ルナの姿が、村人の目に映った瞬間だった。
「……魔女、だ……!」
誰かがそう言った。空気が、一気に冷たくなる。
次の瞬間、まるで警報のように、あちこちから怒号が飛び交った。
「魔女が来たぞ!」 「追い出せ! この村から追い出せ!」 「また誰か呪われるぞ!」 「あいつのせいで、去年の干ばつが──!」
「ま、待ってよ……! ボクはなにも……!」
ルナの声は震えていた。けれど誰も耳を貸さなかった。 そして次々と物を投げつける。村人が投げた石が、ルナにあたり血が滲む。
「ぐあっ…!?」
そこにヒイロが盾になるように立ちはだかる。
「や、やめてっ……! この子は、そんな……悪い魔女じゃない……っ!」
「黙れ! 魔女に味方するやつなんて信用できるか!」 「ガキのくせに魔女に取り込まれたんだ!」
怒りと恐怖が入り混じった声が、ヒイロの心に突き刺さる。 手を引かれて引きずられそうになったヒイロの腕を、ルナが必死に掴んだ。
「もう、いいよヒイロ……行こう」
結局、ふたりは村に泊まることもできず、日が暮れる前に村の外れへ追いやられた。
夜の焚き火の前で、ルナは静かにうつむいていた。 着ていたローブは泥にまみれ、当たった石の傷が赤くにじんでいる。
「……ヒイロ、ボク……なにかしたのかな」
「え……?」
「ボクは……ただ話し掛けようとしただけで…なにもしてないのに…魔女だから?」
ヒイロは言葉に詰まった。 言い返したかった。でも、あの村で見た光景が、否定を許さなかった。
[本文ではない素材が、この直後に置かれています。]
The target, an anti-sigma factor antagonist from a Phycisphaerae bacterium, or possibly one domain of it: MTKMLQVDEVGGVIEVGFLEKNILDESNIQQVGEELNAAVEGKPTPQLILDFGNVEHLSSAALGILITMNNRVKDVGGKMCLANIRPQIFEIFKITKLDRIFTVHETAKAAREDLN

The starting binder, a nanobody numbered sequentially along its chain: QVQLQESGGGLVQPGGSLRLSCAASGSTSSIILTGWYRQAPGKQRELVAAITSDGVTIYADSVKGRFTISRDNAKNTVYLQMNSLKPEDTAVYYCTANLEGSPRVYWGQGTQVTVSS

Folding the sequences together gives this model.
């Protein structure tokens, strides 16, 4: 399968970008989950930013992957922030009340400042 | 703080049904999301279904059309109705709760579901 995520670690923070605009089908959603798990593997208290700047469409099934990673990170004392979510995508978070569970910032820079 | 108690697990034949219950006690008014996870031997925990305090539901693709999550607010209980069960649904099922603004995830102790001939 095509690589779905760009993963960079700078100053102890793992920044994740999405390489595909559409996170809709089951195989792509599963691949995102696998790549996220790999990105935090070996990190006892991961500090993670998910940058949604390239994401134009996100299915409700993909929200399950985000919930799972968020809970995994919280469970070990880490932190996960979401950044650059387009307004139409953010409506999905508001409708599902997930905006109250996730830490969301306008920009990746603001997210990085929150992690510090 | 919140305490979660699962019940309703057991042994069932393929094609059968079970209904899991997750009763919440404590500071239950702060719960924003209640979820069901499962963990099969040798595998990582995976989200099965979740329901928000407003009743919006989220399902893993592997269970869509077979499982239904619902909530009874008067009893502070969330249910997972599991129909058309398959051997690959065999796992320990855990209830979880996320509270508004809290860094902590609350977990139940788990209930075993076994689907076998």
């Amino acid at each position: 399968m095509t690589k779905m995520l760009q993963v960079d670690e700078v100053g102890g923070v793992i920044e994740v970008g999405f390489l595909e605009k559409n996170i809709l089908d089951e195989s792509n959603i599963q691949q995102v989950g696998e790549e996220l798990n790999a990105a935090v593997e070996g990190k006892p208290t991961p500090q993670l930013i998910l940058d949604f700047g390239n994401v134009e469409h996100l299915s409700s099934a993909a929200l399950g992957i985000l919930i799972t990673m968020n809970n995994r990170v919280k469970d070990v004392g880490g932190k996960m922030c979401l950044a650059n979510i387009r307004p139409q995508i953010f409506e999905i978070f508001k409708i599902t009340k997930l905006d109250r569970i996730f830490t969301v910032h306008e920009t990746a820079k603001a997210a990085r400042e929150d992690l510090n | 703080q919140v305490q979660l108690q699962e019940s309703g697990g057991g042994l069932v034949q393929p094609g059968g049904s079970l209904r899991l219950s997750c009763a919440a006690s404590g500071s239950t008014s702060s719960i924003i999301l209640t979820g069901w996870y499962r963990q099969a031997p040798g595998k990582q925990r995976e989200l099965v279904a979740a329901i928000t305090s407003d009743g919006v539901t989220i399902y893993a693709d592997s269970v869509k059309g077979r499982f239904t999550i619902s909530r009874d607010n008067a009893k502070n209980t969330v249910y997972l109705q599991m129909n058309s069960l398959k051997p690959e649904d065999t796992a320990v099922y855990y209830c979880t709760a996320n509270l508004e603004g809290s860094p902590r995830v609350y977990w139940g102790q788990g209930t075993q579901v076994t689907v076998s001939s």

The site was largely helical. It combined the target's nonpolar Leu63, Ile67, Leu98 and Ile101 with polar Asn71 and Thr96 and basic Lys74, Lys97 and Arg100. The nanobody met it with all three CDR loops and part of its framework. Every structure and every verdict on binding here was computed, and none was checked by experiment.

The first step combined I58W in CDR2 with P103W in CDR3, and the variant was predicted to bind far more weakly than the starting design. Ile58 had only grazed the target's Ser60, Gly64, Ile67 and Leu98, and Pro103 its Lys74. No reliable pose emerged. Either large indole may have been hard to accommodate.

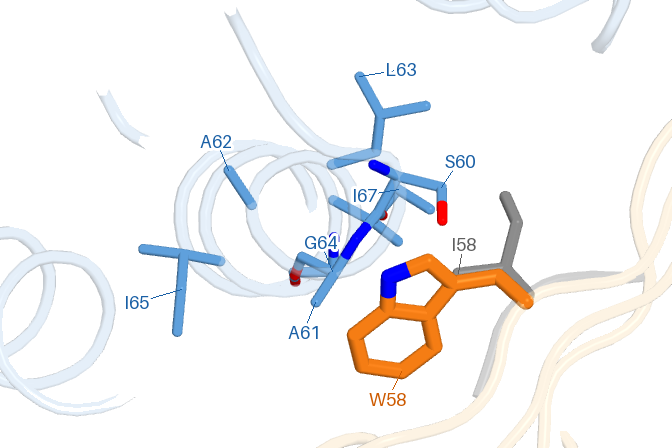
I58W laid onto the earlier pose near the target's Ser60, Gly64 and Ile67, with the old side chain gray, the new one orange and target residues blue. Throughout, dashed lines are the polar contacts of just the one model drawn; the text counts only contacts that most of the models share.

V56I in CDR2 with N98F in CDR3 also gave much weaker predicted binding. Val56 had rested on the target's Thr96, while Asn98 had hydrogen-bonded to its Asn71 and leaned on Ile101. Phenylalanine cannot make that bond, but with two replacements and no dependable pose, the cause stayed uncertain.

「……でも、ルナは……やさしい魔女、だよ。僕、知ってるから……」
ヒイロの声は弱々しかった。 それでも、ルナはその言葉に、少しだけ目を細めた。
「……ありがと」
火の粉が、夜の空へと舞っていく。 その先に待つ“塔”の存在が、ふたりの未来を変えていくことを、まだ誰も知らなかった。